There are many routines and habits that bodybuilders develop through repetition. Some always eat the same foods or drink the same drinks. Others always wear the same clothing, or develop a specific routine for entering the gym and starting their workout. Another important pre workout routine is the warm-up. This is essential for optimizing the workout and avoiding injury.

There are different views and opinions about what the proper warm up should consist of. Most people believe in the need for a general warm up before starting, and then exercise specific warm ups before each muscle group. The controversy comes when dealing with stretching. Some people swear by static stretching before a workout, while others believe static stretching should be reserved for post workout stretching only. The latter group believes that dynamic stretching is much better for pre workout stretching.

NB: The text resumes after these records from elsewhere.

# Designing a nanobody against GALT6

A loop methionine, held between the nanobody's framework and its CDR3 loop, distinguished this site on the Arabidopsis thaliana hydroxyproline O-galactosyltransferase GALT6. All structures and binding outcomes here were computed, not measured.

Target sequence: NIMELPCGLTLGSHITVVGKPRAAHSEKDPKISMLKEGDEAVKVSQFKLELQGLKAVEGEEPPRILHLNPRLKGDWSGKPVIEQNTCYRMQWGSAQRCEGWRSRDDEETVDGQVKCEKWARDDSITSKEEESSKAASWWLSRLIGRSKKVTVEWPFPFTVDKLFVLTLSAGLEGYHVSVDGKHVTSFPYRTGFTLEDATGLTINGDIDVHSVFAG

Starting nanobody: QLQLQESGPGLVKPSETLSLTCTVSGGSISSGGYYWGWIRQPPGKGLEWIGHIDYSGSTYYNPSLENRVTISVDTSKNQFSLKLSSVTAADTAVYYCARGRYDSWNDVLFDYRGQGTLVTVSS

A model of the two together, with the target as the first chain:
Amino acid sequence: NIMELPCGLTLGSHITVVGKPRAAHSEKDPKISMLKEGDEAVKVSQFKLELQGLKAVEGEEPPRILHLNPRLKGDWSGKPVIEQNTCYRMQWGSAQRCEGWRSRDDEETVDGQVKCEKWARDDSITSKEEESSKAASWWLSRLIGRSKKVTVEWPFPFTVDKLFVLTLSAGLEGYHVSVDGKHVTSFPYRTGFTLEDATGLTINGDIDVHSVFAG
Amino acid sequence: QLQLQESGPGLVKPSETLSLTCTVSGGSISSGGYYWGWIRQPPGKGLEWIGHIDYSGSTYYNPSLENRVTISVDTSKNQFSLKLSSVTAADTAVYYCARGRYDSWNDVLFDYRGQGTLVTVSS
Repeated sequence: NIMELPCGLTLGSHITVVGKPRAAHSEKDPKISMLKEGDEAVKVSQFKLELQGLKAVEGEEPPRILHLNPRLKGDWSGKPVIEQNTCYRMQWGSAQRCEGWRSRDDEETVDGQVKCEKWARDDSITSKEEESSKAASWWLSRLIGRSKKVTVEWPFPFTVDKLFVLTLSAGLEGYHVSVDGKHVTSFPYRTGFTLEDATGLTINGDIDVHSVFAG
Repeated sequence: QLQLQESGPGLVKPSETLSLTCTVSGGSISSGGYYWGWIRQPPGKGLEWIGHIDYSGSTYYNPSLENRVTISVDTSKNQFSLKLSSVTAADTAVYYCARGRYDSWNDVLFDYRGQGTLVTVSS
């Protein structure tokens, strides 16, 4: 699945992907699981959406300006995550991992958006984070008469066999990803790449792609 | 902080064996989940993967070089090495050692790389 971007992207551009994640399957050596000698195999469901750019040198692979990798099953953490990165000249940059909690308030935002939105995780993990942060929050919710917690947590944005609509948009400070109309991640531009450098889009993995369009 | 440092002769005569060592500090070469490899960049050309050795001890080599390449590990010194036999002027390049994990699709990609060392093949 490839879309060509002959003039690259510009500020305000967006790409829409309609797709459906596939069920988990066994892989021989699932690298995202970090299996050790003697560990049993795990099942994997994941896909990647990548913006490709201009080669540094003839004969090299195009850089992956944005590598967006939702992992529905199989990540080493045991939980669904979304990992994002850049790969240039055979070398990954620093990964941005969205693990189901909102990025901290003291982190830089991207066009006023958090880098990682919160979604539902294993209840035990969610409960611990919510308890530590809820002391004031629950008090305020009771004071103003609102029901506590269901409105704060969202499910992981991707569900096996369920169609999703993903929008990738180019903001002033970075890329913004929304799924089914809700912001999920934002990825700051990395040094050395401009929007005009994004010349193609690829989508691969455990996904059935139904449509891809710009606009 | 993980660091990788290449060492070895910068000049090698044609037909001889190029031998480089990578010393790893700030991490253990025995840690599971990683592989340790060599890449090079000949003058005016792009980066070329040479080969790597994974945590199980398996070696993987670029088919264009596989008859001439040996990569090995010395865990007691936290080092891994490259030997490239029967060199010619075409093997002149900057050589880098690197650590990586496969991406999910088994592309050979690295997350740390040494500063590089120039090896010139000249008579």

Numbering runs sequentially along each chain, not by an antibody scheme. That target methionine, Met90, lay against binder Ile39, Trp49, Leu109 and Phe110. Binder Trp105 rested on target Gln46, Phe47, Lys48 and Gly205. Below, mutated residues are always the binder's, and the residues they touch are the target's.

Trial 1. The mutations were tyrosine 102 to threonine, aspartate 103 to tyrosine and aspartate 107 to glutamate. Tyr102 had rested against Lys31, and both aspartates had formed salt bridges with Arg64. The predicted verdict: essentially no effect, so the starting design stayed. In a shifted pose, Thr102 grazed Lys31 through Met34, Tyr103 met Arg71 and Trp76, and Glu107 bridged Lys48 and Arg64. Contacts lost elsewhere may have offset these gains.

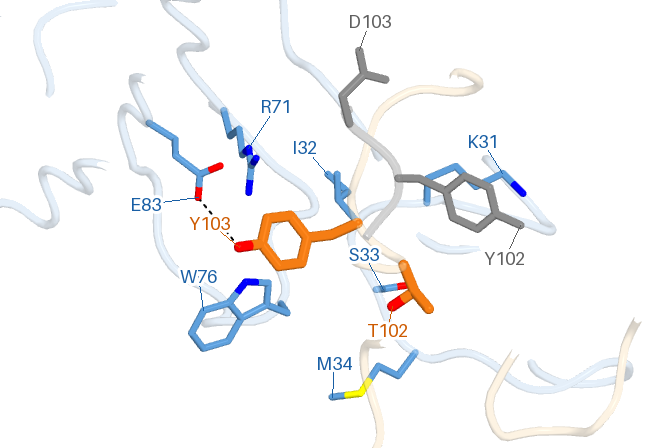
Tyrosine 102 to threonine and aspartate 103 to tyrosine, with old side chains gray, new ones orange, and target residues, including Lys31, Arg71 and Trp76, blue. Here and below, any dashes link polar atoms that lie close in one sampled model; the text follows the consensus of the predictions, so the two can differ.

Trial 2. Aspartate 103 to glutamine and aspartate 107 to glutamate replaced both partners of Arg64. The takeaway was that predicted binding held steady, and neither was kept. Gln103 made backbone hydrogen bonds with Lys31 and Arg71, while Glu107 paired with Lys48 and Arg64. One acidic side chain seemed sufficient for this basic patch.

Research brings about new developments in the science of stretching on a regular basis. Currently, it is believed that stretching cold muscles may lead to additional injuries. It is also believed that this may cause a reduction in the range of motion, because the tearing of the muscle causes the production of scar tissue in the muscle. It is also believed that stretching and holding it for more than two to three seconds is also counterproductive. Holding the stretch for longer than that actually activates the stretch receptors in the tendons and causes the muscle to contract.

Pre Workout Stretching Routines

A common pre workout routine following this new research would include a general warm up of walking, jogging, biking, or some other cardiovascular exercise for ten to fifteen minutes. This would be followed by some dynamic stretches for the muscles that will be trained. This might be some light plyometrics, calisthenics, or agility exercises. This stretches the muscles through a full range of motion in an active manner and prepares them for the workout to follow. Static stretches should be reserved for in between sets and post workout.

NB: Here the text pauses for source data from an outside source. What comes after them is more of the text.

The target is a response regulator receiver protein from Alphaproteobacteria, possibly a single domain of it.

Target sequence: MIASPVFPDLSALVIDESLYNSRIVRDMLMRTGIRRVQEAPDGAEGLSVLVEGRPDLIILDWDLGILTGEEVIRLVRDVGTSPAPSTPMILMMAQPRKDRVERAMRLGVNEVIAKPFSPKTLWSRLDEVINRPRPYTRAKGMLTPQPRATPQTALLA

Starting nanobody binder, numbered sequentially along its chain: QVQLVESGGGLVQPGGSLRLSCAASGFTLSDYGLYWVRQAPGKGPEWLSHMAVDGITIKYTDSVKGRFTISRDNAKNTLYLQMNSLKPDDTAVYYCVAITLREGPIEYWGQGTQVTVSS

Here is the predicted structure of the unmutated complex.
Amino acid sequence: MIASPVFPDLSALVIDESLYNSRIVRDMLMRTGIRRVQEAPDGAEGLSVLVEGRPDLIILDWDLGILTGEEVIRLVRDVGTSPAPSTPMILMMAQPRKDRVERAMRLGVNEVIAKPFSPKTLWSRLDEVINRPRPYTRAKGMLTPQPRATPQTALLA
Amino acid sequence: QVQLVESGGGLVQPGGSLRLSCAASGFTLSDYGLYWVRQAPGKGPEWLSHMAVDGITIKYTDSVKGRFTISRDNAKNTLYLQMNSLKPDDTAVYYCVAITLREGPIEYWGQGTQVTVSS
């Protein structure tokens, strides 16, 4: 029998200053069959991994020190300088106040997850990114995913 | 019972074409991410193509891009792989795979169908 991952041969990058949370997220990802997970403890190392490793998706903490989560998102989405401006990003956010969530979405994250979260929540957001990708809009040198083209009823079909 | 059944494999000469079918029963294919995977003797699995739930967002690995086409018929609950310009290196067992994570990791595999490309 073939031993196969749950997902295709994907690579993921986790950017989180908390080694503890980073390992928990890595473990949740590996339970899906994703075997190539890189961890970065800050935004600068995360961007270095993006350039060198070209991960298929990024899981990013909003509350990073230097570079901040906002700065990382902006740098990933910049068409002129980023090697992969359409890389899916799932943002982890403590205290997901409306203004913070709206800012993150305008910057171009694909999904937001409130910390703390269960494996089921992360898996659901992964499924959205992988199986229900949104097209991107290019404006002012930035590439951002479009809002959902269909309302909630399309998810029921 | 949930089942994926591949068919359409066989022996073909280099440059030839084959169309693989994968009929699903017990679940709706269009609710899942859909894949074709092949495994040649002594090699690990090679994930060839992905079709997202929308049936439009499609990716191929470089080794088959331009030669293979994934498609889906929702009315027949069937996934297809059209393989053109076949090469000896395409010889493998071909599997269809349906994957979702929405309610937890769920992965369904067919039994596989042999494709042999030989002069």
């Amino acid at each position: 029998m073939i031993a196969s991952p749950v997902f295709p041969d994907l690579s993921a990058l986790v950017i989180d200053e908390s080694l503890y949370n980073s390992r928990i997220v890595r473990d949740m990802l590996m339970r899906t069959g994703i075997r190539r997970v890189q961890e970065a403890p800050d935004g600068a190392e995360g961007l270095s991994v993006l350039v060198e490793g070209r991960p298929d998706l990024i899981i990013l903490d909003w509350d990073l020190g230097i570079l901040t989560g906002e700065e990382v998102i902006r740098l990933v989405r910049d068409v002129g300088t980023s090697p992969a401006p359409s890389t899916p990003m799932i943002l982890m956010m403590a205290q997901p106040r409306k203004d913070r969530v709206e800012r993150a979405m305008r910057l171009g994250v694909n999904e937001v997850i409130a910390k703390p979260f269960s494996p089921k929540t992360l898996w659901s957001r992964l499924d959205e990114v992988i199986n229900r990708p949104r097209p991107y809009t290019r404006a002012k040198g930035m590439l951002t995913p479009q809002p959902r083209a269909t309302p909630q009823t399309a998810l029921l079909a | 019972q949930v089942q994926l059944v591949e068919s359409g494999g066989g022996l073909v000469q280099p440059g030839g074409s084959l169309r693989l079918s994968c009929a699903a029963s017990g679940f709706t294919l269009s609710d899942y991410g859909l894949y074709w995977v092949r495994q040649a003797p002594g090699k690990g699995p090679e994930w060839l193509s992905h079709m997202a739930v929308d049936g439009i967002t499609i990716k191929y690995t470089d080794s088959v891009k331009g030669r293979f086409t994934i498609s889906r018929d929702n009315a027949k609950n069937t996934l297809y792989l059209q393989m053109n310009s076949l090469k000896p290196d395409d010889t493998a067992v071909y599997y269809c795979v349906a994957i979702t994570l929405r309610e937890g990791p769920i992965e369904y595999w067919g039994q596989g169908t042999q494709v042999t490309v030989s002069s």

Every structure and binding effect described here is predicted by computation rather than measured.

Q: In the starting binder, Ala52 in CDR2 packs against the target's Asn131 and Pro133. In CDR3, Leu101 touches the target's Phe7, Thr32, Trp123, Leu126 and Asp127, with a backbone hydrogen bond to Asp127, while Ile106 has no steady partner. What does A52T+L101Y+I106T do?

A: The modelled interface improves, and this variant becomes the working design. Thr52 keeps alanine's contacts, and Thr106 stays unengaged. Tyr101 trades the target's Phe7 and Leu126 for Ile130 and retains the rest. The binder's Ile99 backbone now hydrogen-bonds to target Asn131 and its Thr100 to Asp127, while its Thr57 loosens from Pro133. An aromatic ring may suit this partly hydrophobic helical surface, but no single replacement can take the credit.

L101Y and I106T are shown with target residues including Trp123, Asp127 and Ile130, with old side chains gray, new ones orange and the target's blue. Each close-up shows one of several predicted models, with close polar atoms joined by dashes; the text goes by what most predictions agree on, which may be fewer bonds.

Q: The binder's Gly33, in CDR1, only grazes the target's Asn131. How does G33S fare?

To put this in a simple format, the following pre workout stretch routine would work for a chest workout:

  • Stationary bike for ten minutes
  • Arm circles for fifteen seconds forward, then back
  • Forward and back arm swings for fifteen seconds
  • Chest pass with a medicine ball for ten repetitions
  • Explosive push-ups all the way to the floor for a set of ten repetitions

The pectorals, deltoids, latissimus dorsi, and triceps should be well warmed and stretched at this point and ready for any exercises thrown at them. This type of stretching serves to stretch the tendons, the belly of the muscle, and even the fascia around the muscle. The muscle is better prepared for the workout and will be less susceptible to the potential injuries encountered when training a cold, or poorly stretched, muscle.

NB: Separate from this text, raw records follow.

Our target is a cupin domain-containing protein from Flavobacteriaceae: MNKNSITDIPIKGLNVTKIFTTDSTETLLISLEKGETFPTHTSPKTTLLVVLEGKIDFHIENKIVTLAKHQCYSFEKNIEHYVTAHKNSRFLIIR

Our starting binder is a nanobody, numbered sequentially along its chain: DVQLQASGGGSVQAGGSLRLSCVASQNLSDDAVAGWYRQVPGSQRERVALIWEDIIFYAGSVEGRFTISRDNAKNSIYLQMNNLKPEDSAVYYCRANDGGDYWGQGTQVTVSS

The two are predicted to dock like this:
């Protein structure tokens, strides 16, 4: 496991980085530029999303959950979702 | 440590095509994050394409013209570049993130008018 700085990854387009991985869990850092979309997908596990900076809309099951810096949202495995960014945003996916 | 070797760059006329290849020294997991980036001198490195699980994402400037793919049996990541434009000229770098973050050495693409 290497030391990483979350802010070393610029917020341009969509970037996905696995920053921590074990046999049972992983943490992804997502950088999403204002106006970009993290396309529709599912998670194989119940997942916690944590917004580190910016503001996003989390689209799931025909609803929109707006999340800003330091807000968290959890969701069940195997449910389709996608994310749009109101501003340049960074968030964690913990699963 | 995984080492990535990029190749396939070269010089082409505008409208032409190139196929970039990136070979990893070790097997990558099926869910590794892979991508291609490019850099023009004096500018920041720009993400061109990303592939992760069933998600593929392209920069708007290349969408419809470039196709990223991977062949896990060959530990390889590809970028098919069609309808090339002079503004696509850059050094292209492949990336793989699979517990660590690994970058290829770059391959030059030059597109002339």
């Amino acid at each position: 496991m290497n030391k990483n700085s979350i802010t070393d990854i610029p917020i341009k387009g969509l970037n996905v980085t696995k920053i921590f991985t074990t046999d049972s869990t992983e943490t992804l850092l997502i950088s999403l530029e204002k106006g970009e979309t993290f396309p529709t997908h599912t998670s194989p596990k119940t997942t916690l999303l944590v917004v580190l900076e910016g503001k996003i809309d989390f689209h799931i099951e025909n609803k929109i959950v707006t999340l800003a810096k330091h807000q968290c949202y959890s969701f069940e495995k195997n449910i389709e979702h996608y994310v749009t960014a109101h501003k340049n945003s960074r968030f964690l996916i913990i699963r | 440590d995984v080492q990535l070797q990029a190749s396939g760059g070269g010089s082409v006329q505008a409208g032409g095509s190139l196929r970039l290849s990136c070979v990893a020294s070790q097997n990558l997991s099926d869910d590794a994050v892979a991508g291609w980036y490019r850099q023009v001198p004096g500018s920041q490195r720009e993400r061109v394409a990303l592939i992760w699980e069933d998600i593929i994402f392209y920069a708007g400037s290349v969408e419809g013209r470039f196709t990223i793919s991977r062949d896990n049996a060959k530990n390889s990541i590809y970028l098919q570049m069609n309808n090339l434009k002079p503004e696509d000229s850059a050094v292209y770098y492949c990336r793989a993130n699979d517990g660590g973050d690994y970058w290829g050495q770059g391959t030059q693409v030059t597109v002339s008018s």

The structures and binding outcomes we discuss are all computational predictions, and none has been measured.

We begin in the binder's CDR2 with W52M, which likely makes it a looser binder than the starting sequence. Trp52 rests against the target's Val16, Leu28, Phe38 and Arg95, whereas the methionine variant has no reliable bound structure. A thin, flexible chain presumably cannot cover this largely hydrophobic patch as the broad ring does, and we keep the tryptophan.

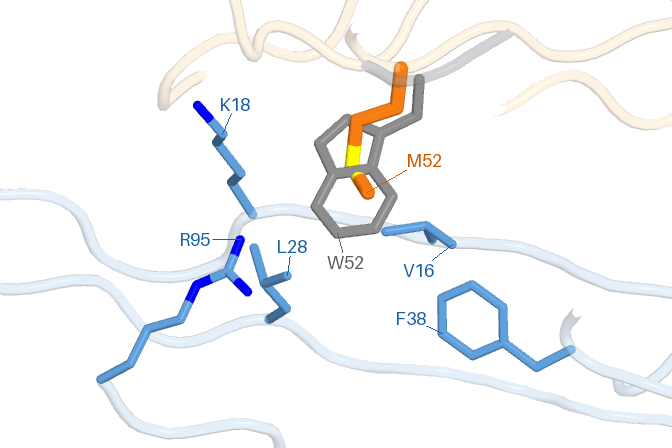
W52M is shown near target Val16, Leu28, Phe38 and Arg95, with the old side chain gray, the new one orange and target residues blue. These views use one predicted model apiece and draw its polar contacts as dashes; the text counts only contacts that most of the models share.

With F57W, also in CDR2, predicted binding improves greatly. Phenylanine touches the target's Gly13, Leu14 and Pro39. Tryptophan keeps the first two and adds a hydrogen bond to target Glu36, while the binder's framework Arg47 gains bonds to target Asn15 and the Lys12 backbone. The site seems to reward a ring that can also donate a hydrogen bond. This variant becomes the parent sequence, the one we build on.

Pre Workout Stretching – Tips

The key, when performing pre workout stretches is to make sure to stretch all of the muscles that will be involved in the workout. When training the back there are many supporting and assistance muscles that are called into play, also. Obviously, the latissimus dorsi, teres major, rhombus, and trapezius muscles must all be stretched, but don’t forget the others. The spinal erectos (lower back), the rear deltoids, the biceps, the forearms, and the neck all get worked hard during a back workout. If dead lift or power cleans are performed then the hips and legs also get worked.

Pre workout stretching is necessary to prepare the muscles, and entire body, for the work to follow. Neglecting this important pre workout routine can result in injuries, sometimes career ending. Pre workout stretching is as important, or more, as any other pre workout routine.